Task description
From the data below, retype exactly the lines starting with the one that contains "Q: The binder's" and ending with the one that contains "Q: Binder Ser18 hydrogen-bonds", both included.

-- Information given follows --

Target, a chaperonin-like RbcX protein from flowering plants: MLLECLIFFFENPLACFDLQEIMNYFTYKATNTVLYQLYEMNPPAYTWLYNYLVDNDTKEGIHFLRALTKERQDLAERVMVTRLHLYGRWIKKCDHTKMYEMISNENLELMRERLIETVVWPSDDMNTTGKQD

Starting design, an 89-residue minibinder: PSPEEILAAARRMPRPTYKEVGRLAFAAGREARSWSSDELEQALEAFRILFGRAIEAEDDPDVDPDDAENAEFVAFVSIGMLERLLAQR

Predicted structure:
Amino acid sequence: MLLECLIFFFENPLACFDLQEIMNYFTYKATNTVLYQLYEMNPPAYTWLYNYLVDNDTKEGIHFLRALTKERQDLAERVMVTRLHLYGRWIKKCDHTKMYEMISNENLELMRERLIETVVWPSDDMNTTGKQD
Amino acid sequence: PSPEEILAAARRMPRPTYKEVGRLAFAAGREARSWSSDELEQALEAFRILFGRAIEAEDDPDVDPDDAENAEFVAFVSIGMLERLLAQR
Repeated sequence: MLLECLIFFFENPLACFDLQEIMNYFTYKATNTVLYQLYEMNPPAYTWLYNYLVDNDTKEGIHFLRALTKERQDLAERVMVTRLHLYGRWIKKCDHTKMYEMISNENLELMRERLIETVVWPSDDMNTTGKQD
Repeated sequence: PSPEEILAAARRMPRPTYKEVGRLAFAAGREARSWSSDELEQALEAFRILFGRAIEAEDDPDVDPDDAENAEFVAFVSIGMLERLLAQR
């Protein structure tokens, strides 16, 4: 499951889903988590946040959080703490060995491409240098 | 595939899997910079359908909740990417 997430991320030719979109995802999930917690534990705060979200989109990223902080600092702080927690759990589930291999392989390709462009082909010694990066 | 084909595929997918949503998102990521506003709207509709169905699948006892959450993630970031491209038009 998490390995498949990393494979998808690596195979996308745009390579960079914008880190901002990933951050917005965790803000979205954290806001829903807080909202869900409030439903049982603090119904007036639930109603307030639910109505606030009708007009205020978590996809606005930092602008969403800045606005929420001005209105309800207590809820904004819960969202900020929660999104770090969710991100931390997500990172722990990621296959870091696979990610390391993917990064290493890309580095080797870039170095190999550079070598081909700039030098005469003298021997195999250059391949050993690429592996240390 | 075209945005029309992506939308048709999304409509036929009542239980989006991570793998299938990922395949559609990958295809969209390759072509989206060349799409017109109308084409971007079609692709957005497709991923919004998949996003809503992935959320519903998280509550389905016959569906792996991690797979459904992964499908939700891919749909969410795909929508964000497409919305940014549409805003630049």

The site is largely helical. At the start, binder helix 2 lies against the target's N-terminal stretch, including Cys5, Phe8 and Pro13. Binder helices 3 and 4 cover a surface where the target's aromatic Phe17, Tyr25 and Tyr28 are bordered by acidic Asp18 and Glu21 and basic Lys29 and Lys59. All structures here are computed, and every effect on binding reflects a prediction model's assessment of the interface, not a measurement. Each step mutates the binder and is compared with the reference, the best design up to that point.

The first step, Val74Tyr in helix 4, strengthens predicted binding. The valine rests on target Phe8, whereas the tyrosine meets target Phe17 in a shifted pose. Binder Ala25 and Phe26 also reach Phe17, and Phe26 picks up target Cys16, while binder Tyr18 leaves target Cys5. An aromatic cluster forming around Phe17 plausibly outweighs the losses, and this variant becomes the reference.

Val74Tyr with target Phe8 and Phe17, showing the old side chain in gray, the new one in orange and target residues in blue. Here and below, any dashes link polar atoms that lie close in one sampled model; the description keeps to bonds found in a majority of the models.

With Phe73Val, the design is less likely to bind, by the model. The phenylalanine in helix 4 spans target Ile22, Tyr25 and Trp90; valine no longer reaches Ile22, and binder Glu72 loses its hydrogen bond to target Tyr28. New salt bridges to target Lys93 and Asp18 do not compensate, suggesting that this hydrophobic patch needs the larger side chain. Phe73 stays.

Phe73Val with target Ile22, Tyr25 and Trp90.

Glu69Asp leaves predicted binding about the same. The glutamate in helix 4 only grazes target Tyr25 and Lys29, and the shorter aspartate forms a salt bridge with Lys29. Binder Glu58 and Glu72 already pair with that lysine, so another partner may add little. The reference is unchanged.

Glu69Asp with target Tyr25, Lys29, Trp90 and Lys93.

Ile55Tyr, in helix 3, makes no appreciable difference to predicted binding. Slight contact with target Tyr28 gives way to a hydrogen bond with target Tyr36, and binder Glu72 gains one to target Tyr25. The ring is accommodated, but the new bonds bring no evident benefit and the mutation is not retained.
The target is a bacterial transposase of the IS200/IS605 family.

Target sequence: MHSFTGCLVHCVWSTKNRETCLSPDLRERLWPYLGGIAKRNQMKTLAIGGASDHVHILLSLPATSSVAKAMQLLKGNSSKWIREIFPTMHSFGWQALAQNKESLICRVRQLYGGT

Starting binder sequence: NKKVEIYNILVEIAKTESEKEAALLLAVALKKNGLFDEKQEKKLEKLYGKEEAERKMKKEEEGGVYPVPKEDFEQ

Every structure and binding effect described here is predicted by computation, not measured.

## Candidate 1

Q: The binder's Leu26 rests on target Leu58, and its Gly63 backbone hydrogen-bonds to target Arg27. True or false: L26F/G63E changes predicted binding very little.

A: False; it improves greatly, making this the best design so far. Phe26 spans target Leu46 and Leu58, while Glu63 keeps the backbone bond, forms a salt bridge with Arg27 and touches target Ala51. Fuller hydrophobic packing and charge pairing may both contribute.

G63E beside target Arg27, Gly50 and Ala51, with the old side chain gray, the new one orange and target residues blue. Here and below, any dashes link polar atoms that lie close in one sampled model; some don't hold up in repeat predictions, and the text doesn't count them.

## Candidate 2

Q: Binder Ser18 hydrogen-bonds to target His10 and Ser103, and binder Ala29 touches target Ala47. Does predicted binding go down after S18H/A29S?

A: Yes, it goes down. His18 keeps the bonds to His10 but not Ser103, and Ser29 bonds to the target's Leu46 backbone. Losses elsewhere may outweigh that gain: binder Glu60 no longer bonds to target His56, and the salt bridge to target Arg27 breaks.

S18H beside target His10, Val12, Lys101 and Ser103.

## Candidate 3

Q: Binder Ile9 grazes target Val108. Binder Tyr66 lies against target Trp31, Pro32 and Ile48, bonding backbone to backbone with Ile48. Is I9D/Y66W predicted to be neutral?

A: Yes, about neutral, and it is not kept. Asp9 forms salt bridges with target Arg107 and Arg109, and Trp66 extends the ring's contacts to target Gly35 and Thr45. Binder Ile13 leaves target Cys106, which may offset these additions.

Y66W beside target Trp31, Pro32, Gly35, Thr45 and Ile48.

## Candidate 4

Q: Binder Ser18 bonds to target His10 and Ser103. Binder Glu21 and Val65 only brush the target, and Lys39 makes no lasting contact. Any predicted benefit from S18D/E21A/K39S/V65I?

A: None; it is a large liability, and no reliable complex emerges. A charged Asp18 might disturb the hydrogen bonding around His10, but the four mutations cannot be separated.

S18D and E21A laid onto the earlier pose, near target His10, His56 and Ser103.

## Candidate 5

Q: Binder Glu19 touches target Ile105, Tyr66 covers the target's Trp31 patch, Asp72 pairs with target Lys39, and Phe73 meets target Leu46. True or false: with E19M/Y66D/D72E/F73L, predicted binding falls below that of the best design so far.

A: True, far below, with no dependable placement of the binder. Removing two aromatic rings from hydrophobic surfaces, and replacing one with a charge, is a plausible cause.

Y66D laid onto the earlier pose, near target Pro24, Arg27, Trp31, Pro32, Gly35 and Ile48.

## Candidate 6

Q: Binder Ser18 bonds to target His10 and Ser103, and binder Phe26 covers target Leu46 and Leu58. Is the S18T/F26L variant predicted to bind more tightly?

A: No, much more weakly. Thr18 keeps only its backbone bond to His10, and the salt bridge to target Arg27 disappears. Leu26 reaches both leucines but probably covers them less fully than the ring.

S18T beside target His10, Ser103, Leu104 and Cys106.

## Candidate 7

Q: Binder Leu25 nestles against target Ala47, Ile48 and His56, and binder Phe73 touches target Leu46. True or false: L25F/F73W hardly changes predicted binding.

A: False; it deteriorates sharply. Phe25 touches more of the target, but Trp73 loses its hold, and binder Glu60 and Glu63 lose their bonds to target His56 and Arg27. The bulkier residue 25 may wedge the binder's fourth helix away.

-- Information given concluded --

Answer for this exercise
Q: The binder's Leu26 rests on target Leu58, and its Gly63 backbone hydrogen-bonds to target Arg27. True or false: L26F/G63E changes predicted binding very little.

A: False; it improves greatly, making this the best design so far. Phe26 spans target Leu46 and Leu58, while Glu63 keeps the backbone bond, forms a salt bridge with Arg27 and touches target Ala51. Fuller hydrophobic packing and charge pairing may both contribute.

G63E beside target Arg27, Gly50 and Ala51, with the old side chain gray, the new one orange and target residues blue. Here and below, any dashes link polar atoms that lie close in one sampled model; some don't hold up in repeat predictions, and the text doesn't count them.

## Candidate 2

Q: Binder Ser18 hydrogen-bonds to target His10 and Ser103, and binder Ala29 touches target Ala47. Does predicted binding go down after S18H/A29S?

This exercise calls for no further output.